Unos le echan la culpa al EPP y otros, al Estado Islámico. Otros todavía no saben a quién culparle, pero están convencidos de que fue una acción deliberada y criminal. Me refiero al incendio ocurrido en el depósito de transformadores de la ANDE en San Lorenzo.
Quizás exista una explicación más sencilla y más folclórica, y es el popular asadito. En el lugar del incendio hay un enorme pajonal y un depósito de desechos: allí se llevan los postes de madera cambiados por postes de cemento para los cables de electricidad y de tanto en tanto se los quema. En ocasiones, los vecinos han visto elevarse un humo menos denso que el del reciente incendio, y de un olor menos desagradable. Los muchachos, fieles a la máxima latina de primum vivere deinde philosophare (primero vivir y después filosofar), se alimentan para resistir su agotadora tarea, y para eso preparan sabrosos asados in situ. En temporada de sequía, con calor y viento, una parrillada puede tener consecuencias colaterales, como un incendio.
No es la única consecuencia, porque en el lugar del incendio había transformadores con aceite askarel, que contiene PCB, sustancia química sumamente tóxica, y de difícil eliminación; cuando arde, puede producir una sustancia aún más tóxica, llamada dioxina (la dioxina y el PCB son grupos de sustancias químicas). Por haber intoxicado a los vecinos de Anniston (Alabama) con PCB, la empresa Monsanto fue condenada a pagar una indemnización de 700 millones de dólares en el 2003, según refiere Marie-Monique Robin en su libro El mundo según Monsanto. El PCB se ha prohibido en Estados Unidos y en varios países.

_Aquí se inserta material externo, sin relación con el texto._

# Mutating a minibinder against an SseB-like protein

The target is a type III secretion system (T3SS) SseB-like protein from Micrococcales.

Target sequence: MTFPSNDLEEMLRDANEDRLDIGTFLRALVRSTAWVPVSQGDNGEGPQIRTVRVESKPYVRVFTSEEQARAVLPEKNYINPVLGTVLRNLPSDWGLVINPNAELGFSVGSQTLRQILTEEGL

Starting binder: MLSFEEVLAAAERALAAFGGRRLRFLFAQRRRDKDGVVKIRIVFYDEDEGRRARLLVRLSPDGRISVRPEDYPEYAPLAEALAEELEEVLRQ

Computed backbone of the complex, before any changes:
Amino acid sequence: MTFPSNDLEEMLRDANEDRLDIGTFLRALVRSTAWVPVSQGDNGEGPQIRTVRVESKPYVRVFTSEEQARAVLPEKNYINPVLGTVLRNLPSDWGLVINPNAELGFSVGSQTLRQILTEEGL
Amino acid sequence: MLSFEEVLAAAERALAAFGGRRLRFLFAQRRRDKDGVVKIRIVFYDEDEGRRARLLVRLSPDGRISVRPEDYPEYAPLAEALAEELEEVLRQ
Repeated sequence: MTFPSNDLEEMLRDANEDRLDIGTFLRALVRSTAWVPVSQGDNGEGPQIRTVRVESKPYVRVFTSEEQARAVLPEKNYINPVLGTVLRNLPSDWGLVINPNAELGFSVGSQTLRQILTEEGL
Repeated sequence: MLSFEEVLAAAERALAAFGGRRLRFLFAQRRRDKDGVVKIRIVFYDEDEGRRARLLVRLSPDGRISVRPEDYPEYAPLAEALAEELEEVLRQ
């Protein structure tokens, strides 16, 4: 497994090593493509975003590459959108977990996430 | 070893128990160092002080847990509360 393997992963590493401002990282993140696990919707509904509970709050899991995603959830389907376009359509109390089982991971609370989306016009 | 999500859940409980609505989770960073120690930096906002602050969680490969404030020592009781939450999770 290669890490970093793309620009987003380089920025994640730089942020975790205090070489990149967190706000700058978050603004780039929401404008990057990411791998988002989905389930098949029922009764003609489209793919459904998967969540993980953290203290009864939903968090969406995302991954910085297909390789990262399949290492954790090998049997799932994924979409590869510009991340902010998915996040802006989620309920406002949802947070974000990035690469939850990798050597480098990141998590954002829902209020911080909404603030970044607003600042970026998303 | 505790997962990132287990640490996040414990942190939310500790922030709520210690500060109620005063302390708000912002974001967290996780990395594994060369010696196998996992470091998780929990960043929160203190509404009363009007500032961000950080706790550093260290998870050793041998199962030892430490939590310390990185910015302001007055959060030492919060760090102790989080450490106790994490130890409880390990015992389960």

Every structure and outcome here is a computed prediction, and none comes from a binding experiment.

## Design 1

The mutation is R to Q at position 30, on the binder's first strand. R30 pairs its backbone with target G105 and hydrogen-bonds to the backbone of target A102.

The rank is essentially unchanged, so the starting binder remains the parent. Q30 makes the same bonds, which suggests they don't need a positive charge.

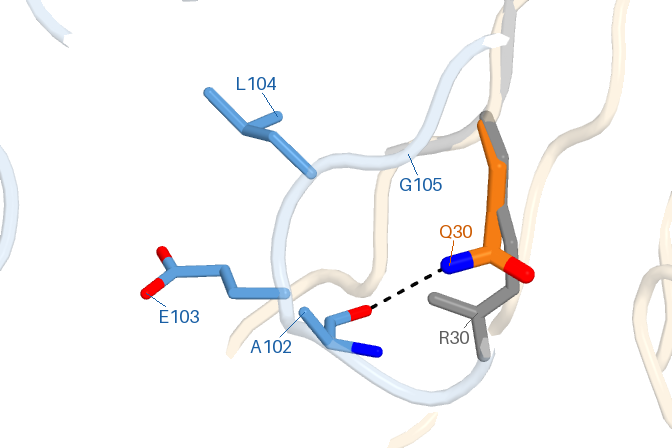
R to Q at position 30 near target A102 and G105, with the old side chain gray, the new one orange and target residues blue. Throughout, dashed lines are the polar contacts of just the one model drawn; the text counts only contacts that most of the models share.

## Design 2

¿Corren peligro las personas de la zona del incendio? Es posible, y resulta alarmante la falta de información precisa sobre el asunto. El Ministerio de Salud pidió al vecindario mantenerse alerta e informarle sobre cualquier caso de intoxicación con PCB. La policía tomó muestras del terreno para hacerlas estudiar y ver si están contaminadas o no. El presidente de la ANDE se ocupa del asunto, pero sin mucho apuro: según dijo, se van a llevar los transformadores peligrosos a partir del 2016, y de a poco, porque no tiene plata. Ya se podrían haber ido si, como dijo el señor Carlos Heisele, se hubiera tomado en serio una licitación para venderlos por varios millones de dólares y, de paso, librarse de la contaminación.
¿Qué se puede hacer ya? Para comenzar, aprobar el proyecto de ley presentado en Diputados hace un tiempo y rechazado por el Senado, sin entenderse por qué. El proyecto reglamenta el uso de PCB; si está bien concebido, lo prohibirá en forma absoluta y determinará de manera clara qué hacer con los transformadores, con el producto. Esto supone contar con una información detallada sobre los aparatos de ese tipo y su ubicación.
Para terminar, quiero recordar el artículo 106 de la Constitución paraguaya: el Estado tiene la obligación subsidiaria de indemnizar por cualquier transgresión, delito o falta cometida por sus empleados. ¿Indemnizará el Estado a los afectados en caso de intoxicación? Debe hacerlo, pero no es seguro que lo haga.